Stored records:
-- Opening Marker --

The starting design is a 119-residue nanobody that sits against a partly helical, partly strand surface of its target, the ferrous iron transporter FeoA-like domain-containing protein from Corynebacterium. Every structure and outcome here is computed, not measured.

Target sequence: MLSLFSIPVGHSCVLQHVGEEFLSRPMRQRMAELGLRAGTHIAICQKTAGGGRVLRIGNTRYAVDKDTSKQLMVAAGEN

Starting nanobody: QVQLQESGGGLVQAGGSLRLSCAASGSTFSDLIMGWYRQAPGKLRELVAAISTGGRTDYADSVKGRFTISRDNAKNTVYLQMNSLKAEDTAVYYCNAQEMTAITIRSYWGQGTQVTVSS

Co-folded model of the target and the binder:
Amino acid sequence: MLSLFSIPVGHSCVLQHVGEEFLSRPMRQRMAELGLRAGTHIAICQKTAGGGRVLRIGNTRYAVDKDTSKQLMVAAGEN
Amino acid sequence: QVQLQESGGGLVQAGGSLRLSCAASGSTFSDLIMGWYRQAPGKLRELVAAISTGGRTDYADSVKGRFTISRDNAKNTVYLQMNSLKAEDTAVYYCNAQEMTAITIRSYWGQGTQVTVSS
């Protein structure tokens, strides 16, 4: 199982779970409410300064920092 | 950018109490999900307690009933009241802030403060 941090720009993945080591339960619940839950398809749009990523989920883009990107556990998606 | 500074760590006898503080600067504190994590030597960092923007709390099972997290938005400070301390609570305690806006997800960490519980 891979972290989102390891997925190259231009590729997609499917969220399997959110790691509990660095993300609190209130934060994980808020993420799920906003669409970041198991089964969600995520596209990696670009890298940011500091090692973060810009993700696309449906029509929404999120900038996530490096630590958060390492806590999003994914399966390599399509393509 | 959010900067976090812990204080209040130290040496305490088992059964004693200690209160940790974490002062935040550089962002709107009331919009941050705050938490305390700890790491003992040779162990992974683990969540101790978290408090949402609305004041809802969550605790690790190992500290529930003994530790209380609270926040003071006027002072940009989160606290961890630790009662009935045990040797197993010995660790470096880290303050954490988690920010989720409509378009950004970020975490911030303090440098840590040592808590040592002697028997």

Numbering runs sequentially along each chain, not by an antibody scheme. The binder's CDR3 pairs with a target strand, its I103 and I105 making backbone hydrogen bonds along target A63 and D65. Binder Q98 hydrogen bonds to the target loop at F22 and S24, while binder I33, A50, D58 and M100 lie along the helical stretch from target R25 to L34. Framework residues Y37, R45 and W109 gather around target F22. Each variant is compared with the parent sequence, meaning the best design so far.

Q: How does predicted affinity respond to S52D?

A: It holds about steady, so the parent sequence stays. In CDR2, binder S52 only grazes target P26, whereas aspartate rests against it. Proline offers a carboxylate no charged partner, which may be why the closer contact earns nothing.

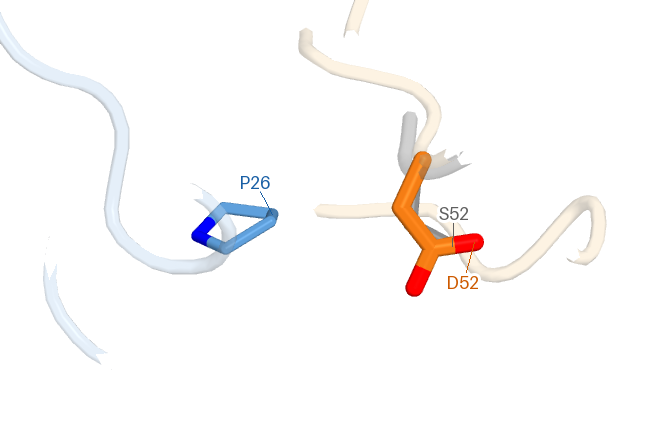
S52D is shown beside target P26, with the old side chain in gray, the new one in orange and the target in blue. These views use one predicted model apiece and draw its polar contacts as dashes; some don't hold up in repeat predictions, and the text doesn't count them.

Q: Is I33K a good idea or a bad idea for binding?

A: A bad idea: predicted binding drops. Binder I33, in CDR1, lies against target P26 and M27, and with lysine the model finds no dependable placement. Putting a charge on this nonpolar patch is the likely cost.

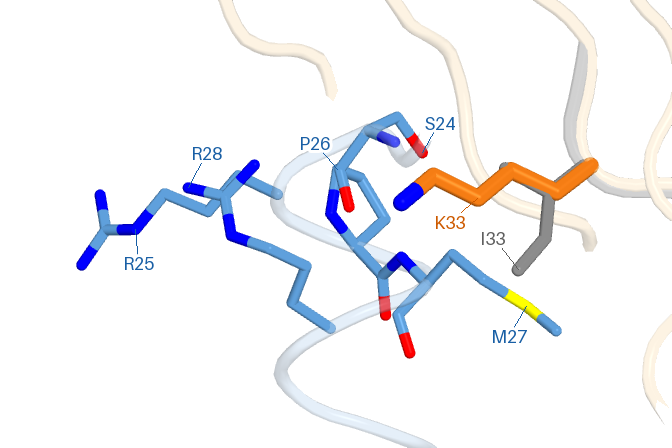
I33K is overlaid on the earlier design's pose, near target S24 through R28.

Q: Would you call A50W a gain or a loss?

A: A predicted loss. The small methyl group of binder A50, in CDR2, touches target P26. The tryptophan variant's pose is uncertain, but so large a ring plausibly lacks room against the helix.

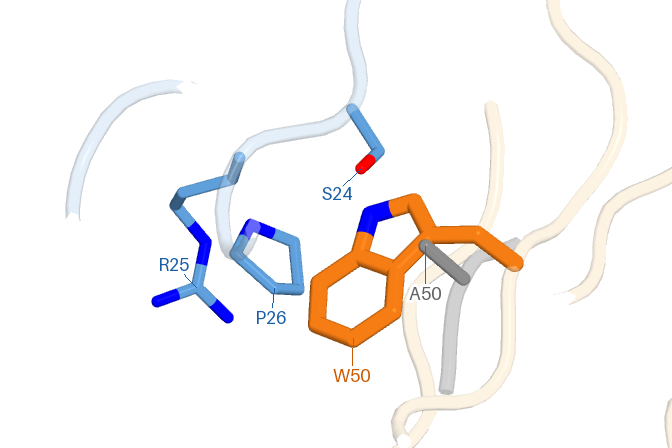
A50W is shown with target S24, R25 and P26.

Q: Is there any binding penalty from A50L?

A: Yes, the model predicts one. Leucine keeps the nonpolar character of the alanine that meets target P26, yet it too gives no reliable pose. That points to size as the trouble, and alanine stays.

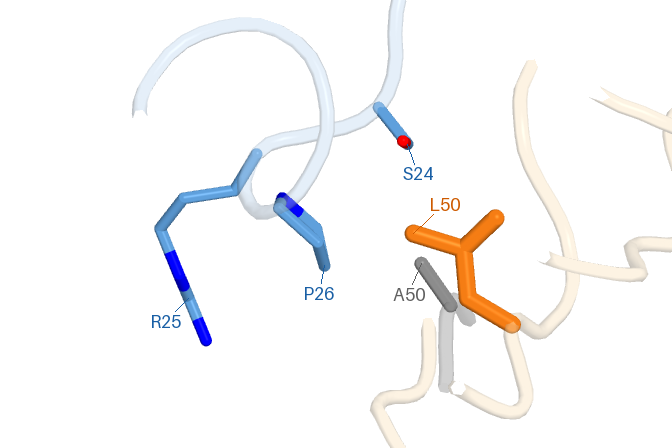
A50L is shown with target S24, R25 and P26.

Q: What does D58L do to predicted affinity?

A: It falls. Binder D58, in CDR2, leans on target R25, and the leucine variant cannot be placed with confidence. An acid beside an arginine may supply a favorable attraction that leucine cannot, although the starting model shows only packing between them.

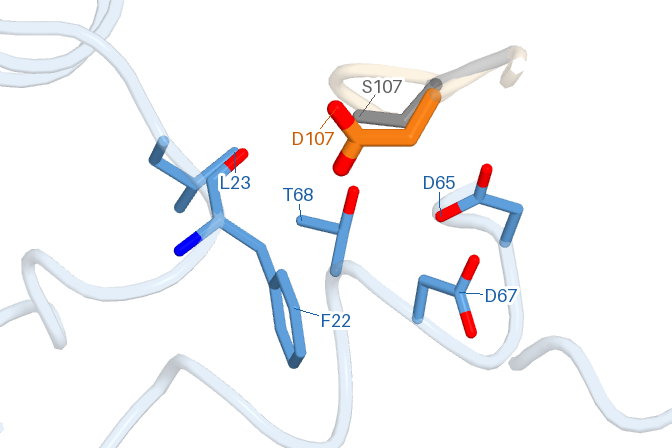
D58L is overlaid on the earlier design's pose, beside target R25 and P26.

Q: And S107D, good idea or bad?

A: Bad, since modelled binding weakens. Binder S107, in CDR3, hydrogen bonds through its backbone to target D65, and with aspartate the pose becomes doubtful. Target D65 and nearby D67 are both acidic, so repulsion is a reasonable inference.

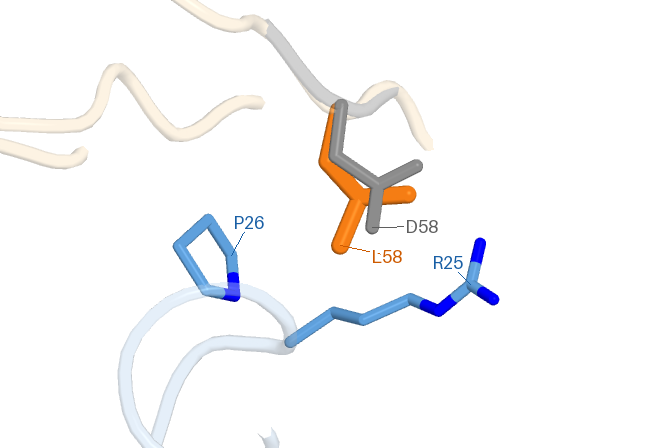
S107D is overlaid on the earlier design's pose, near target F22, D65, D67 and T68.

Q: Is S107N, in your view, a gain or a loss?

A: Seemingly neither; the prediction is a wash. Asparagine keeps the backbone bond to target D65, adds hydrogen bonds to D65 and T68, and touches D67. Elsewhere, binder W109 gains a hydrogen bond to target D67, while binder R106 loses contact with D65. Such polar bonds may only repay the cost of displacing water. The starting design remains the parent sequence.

-- Closing Marker --

### The problem
With the pictures omitted, copy the entries above exactly from the line containing "A: A bad idea: predicted" through the line containing "Q: And S107D, good idea or bad?", both lines included.

### Reply to the task
A: A bad idea: predicted binding drops. Binder I33, in CDR1, lies against target P26 and M27, and with lysine the model finds no dependable placement. Putting a charge on this nonpolar patch is the likely cost.

I33K is overlaid on the earlier design's pose, near target S24 through R28.

Q: Would you call A50W a gain or a loss?

A: A predicted loss. The small methyl group of binder A50, in CDR2, touches target P26. The tryptophan variant's pose is uncertain, but so large a ring plausibly lacks room against the helix.

A50W is shown with target S24, R25 and P26.

Q: Is there any binding penalty from A50L?

A: Yes, the model predicts one. Leucine keeps the nonpolar character of the alanine that meets target P26, yet it too gives no reliable pose. That points to size as the trouble, and alanine stays.

A50L is shown with target S24, R25 and P26.

Q: What does D58L do to predicted affinity?

A: It falls. Binder D58, in CDR2, leans on target R25, and the leucine variant cannot be placed with confidence. An acid beside an arginine may supply a favorable attraction that leucine cannot, although the starting model shows only packing between them.

D58L is overlaid on the earlier design's pose, beside target R25 and P26.

Q: And S107D, good idea or bad?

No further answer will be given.